YOUR TASK - Omit the pictures, then reproduce exactly the line bearing "Q: Binder Leu28" and every line after it up to and including the last line of the entries below.
(ENTRIES SUPPLIED begins)
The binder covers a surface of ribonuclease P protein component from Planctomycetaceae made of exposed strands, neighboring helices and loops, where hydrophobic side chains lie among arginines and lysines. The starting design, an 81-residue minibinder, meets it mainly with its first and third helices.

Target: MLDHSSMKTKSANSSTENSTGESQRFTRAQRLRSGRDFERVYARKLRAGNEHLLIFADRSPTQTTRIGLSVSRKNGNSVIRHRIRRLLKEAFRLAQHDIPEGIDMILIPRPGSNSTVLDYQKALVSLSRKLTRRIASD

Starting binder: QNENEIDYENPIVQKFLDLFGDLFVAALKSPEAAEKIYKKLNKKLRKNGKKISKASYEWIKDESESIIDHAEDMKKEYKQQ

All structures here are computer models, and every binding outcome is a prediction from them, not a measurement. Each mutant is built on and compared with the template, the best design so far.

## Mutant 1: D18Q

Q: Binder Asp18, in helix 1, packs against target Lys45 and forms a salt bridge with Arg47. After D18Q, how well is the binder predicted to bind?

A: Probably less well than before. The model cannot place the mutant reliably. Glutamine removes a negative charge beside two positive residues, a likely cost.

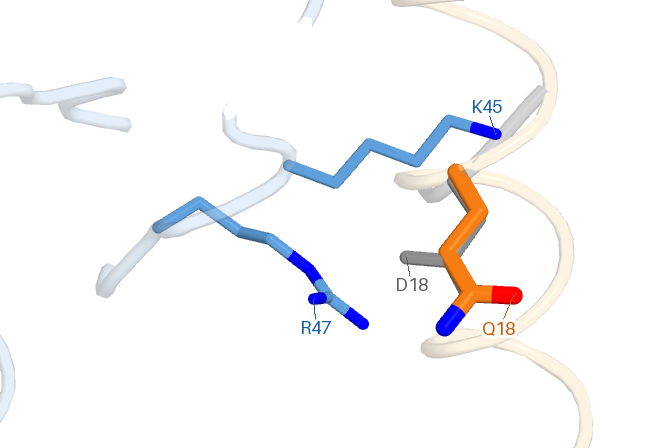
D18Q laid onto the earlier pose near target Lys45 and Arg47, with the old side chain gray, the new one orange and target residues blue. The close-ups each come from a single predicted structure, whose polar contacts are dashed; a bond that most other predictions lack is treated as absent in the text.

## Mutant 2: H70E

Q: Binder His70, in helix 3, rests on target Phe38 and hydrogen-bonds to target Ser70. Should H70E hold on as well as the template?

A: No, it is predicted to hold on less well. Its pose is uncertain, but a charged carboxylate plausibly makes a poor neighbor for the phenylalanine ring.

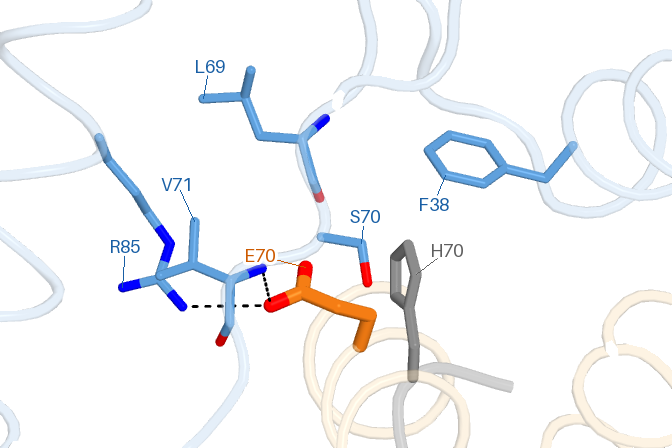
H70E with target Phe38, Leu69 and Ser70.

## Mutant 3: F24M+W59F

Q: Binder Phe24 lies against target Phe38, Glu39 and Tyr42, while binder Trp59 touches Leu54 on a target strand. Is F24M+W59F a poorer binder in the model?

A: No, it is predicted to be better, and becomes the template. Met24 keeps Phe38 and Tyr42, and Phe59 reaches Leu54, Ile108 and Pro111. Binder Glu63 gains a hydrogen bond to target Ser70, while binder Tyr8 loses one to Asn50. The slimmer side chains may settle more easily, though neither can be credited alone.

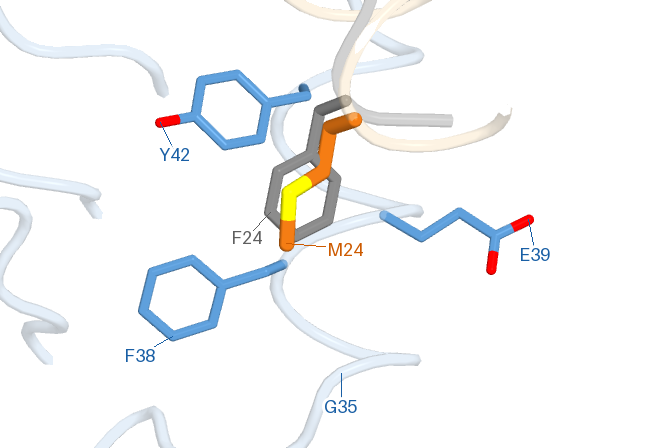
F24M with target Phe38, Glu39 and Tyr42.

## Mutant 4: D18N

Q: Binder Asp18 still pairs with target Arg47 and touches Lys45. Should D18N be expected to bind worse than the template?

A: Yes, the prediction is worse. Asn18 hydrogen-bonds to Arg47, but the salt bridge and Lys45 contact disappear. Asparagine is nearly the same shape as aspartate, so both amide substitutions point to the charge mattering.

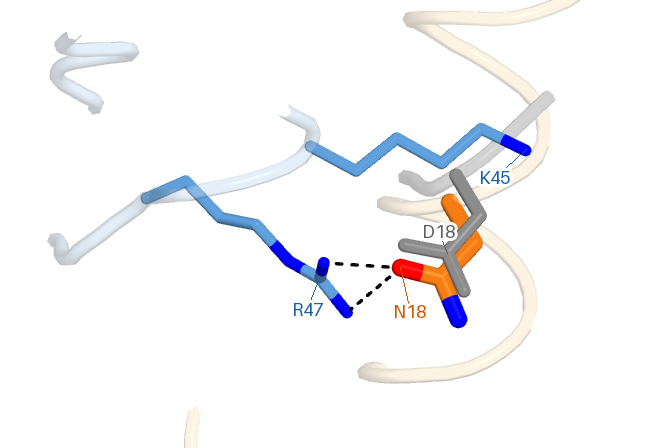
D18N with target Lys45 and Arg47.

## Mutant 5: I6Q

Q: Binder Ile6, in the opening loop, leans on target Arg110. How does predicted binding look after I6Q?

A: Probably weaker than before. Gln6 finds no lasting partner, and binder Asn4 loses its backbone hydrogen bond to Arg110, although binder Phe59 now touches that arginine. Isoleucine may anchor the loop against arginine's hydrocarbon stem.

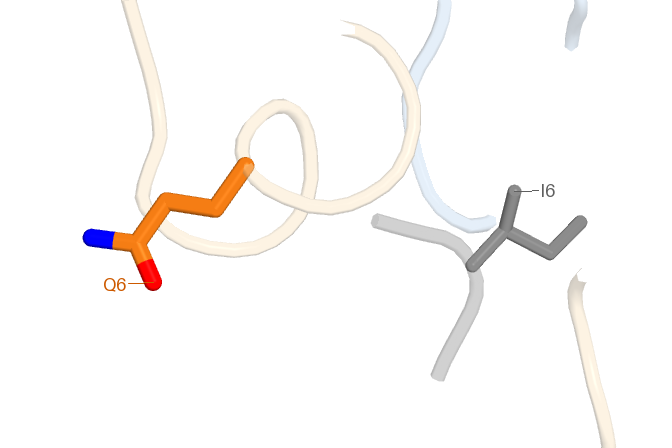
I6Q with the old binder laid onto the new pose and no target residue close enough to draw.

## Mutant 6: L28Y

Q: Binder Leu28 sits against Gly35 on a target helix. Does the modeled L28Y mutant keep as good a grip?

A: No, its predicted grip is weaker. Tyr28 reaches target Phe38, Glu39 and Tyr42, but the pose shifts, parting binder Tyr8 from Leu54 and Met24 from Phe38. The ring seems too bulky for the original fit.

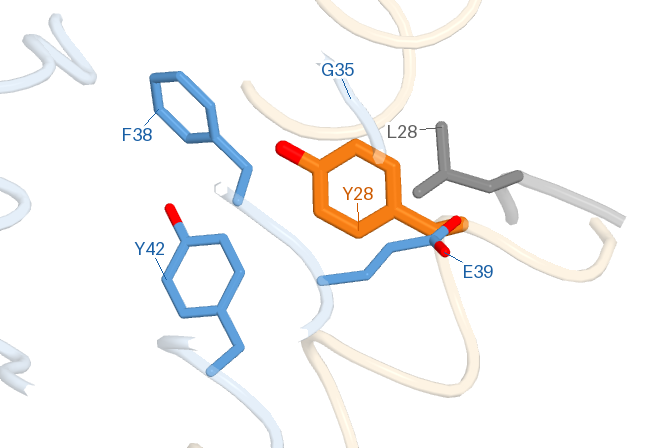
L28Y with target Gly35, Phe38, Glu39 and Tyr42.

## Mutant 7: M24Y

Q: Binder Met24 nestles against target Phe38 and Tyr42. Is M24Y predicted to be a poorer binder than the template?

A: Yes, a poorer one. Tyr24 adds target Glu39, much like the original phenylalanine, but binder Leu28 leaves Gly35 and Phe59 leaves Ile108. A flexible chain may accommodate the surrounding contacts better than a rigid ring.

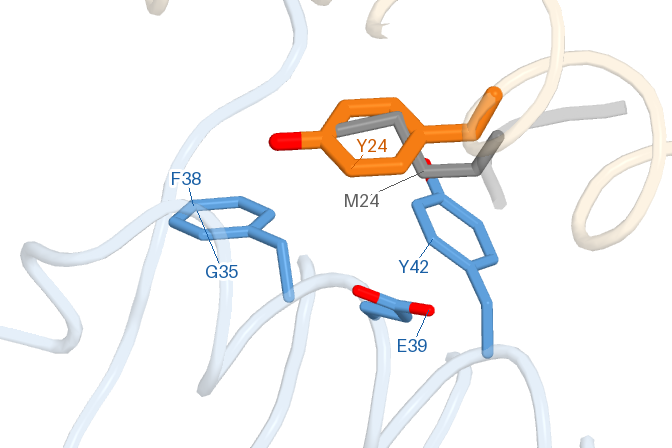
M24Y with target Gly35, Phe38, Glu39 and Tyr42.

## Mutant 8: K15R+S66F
(ENTRIES SUPPLIED ends)
WRITTEN ANSWER -
Q: Binder Leu28 sits against Gly35 on a target helix. Does the modeled L28Y mutant keep as good a grip?

A: No, its predicted grip is weaker. Tyr28 reaches target Phe38, Glu39 and Tyr42, but the pose shifts, parting binder Tyr8 from Leu54 and Met24 from Phe38. The ring seems too bulky for the original fit.

L28Y with target Gly35, Phe38, Glu39 and Tyr42.

## Mutant 7: M24Y

Q: Binder Met24 nestles against target Phe38 and Tyr42. Is M24Y predicted to be a poorer binder than the template?

A: Yes, a poorer one. Tyr24 adds target Glu39, much like the original phenylalanine, but binder Leu28 leaves Gly35 and Phe59 leaves Ile108. A flexible chain may accommodate the surrounding contacts better than a rigid ring.

M24Y with target Gly35, Phe38, Glu39 and Tyr42.

## Mutant 8: K15R+S66F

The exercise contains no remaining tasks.